There are several limitations to this study. First, as a pilot study, the number of subjects was small. Second, although subjects performed the same exercise protocol, it is possible that subjects exercised with different intensities, which could affect the results. Third, there was no gold standard validation of measurements, as muscle biopsy would have been invasive, potentially dangerous and unethical in this patient population. Fourth, at the 130 Hz/pixel bandwidth used in this study, the total readout time is 7.69 ms; therefore, fast sodium T2 decay during this readout time will result in blurring of high frequency components on the images. Finally, based on the plot generated by phantom studies, the calculated total muscle sodium content in our healthy subjects at rest is approximately 44 mM, or about 50% greater than values reported in previous muscle sodium imaging studies [13, 14]. The greater values obtained in this study may stem from the use of a highly undersampled radial acquisition sequence. In future studies, protocols with less undersampling may have to be implemented in order to accurately perform quantitative ²³Na MRI. It should be noted, however, that changes relative to baseline may ultimately represent the more important quantitative imaging biomarker.

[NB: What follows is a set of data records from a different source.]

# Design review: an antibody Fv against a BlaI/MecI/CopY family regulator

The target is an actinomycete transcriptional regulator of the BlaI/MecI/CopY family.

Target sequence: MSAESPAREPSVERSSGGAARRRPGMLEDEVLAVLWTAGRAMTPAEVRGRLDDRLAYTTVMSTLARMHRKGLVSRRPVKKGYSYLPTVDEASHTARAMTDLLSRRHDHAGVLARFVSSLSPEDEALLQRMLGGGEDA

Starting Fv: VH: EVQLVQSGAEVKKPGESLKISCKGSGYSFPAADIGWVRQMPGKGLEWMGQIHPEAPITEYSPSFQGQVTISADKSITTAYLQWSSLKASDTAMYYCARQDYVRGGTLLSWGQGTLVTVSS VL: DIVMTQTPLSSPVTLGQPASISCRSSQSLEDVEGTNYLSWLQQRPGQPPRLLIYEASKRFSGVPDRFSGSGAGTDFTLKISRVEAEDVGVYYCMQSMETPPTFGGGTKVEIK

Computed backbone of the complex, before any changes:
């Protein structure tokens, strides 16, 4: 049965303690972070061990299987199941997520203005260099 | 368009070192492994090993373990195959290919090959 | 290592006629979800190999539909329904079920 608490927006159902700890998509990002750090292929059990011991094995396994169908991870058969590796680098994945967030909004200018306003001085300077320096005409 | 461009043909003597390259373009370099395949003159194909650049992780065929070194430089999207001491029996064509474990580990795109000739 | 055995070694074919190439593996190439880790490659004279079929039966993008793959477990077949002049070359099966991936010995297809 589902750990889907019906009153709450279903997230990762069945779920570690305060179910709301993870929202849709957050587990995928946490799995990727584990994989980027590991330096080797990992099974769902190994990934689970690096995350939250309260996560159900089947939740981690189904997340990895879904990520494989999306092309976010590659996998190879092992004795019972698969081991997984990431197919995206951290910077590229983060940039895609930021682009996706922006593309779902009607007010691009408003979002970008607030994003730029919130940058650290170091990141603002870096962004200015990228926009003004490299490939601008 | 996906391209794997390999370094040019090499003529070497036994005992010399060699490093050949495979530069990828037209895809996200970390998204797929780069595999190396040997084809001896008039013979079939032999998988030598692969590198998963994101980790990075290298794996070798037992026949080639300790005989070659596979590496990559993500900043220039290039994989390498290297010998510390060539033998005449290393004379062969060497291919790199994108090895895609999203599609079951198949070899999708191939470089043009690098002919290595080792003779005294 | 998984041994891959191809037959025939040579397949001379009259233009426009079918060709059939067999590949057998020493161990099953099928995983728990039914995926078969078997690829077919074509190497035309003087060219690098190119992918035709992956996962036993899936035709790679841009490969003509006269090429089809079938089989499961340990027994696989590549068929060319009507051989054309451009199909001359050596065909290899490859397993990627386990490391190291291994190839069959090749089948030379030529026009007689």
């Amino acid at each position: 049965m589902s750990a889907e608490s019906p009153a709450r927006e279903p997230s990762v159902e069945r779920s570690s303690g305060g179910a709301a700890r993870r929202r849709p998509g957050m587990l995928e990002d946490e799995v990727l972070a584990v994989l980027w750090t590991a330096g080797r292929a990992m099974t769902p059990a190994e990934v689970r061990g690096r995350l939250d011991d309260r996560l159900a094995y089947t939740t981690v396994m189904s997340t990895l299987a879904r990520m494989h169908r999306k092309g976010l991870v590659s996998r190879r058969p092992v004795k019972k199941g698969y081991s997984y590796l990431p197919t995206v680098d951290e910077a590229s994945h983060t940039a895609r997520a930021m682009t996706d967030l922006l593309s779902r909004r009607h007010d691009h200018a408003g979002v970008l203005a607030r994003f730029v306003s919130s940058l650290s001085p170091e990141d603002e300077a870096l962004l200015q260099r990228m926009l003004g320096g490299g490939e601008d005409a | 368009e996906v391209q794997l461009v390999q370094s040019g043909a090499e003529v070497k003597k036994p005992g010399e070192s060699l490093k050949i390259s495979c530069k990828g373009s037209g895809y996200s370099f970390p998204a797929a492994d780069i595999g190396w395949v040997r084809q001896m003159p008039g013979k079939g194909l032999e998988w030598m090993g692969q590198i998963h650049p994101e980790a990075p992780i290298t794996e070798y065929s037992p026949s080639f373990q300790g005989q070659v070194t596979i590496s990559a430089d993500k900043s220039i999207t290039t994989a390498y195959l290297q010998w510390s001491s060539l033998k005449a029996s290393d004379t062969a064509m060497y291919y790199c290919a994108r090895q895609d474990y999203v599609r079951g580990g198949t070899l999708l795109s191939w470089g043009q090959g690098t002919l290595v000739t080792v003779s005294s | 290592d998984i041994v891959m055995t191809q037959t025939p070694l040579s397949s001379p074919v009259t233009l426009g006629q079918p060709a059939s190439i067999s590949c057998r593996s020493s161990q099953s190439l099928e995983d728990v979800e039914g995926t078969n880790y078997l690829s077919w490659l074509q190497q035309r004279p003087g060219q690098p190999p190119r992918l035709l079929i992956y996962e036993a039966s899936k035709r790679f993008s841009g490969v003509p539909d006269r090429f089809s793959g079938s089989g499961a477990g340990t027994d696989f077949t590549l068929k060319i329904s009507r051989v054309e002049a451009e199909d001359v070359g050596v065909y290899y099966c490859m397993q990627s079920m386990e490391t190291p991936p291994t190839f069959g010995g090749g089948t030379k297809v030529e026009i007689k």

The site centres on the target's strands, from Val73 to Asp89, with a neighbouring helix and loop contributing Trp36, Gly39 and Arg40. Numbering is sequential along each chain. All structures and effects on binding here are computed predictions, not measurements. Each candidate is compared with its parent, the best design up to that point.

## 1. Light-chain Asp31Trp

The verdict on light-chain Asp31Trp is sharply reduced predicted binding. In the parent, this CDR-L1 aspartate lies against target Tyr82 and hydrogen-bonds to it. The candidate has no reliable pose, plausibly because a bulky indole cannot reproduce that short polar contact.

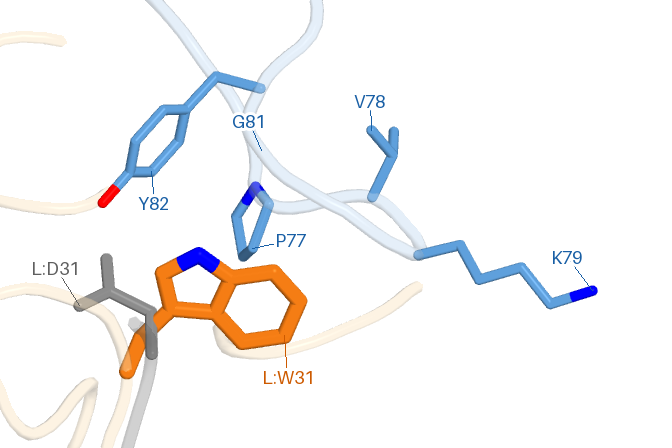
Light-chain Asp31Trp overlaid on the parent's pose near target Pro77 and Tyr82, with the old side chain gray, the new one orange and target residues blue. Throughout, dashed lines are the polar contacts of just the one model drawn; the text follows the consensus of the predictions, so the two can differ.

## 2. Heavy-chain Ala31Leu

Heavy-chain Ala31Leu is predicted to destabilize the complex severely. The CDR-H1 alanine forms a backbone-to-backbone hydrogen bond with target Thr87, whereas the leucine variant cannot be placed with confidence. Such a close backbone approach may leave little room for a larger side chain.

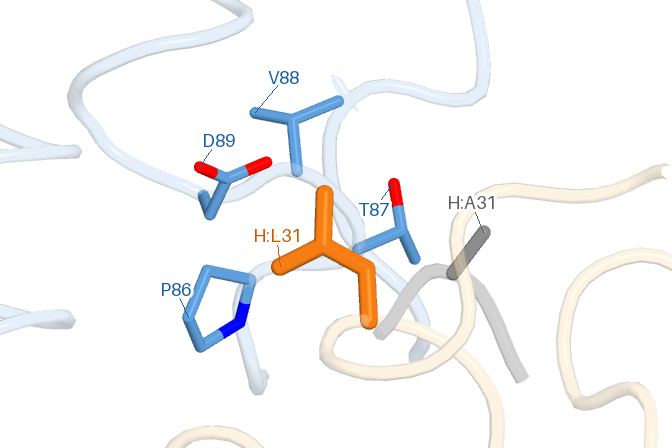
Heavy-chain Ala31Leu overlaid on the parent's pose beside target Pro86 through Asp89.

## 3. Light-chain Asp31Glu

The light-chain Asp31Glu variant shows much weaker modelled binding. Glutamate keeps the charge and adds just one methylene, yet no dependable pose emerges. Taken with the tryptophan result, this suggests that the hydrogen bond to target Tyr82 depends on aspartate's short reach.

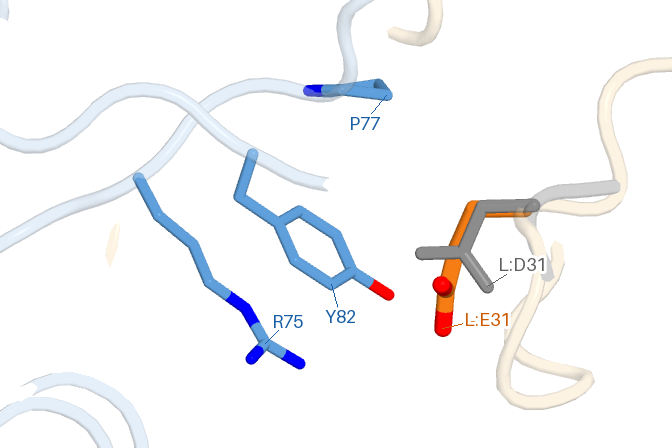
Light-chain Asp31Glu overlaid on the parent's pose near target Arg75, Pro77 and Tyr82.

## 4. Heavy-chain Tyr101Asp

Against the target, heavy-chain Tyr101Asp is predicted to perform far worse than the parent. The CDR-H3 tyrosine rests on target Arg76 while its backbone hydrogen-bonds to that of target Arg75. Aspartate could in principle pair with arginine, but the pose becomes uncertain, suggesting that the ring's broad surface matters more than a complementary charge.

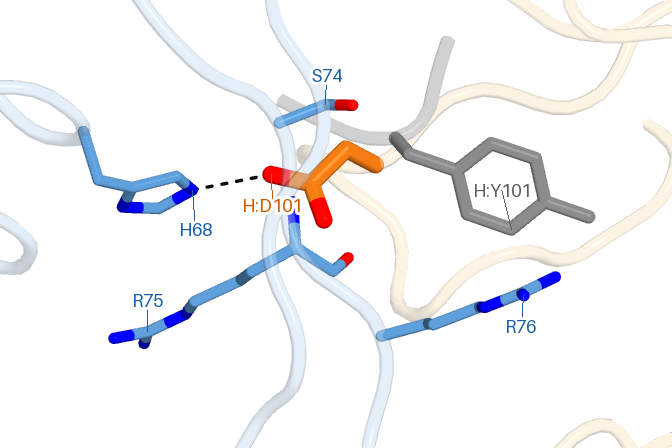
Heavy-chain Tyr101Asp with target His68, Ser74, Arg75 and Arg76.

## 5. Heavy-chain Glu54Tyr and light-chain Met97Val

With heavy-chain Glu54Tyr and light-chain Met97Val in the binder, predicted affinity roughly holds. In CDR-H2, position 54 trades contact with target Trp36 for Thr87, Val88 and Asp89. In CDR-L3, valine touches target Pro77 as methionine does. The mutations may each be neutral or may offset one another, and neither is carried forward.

In conclusion, this study demonstrates the feasibility of monitoring physiological changes in muscle before and after exercise via 3D ²³Na MRI at 7 T. Compared with the changes that occur in muscle proton T₂ relaxation values after exercise, muscle sodium signal intensity requires more time to return to baseline. Finally, the results of this study suggest that ²³Na MRI might be able to detect alterations in muscle physiology after exercise in subjects with diabetes. ²³Na MRI could potentially be used as a non-invasive method of gaining physiological and metabolic information about skeletal muscle.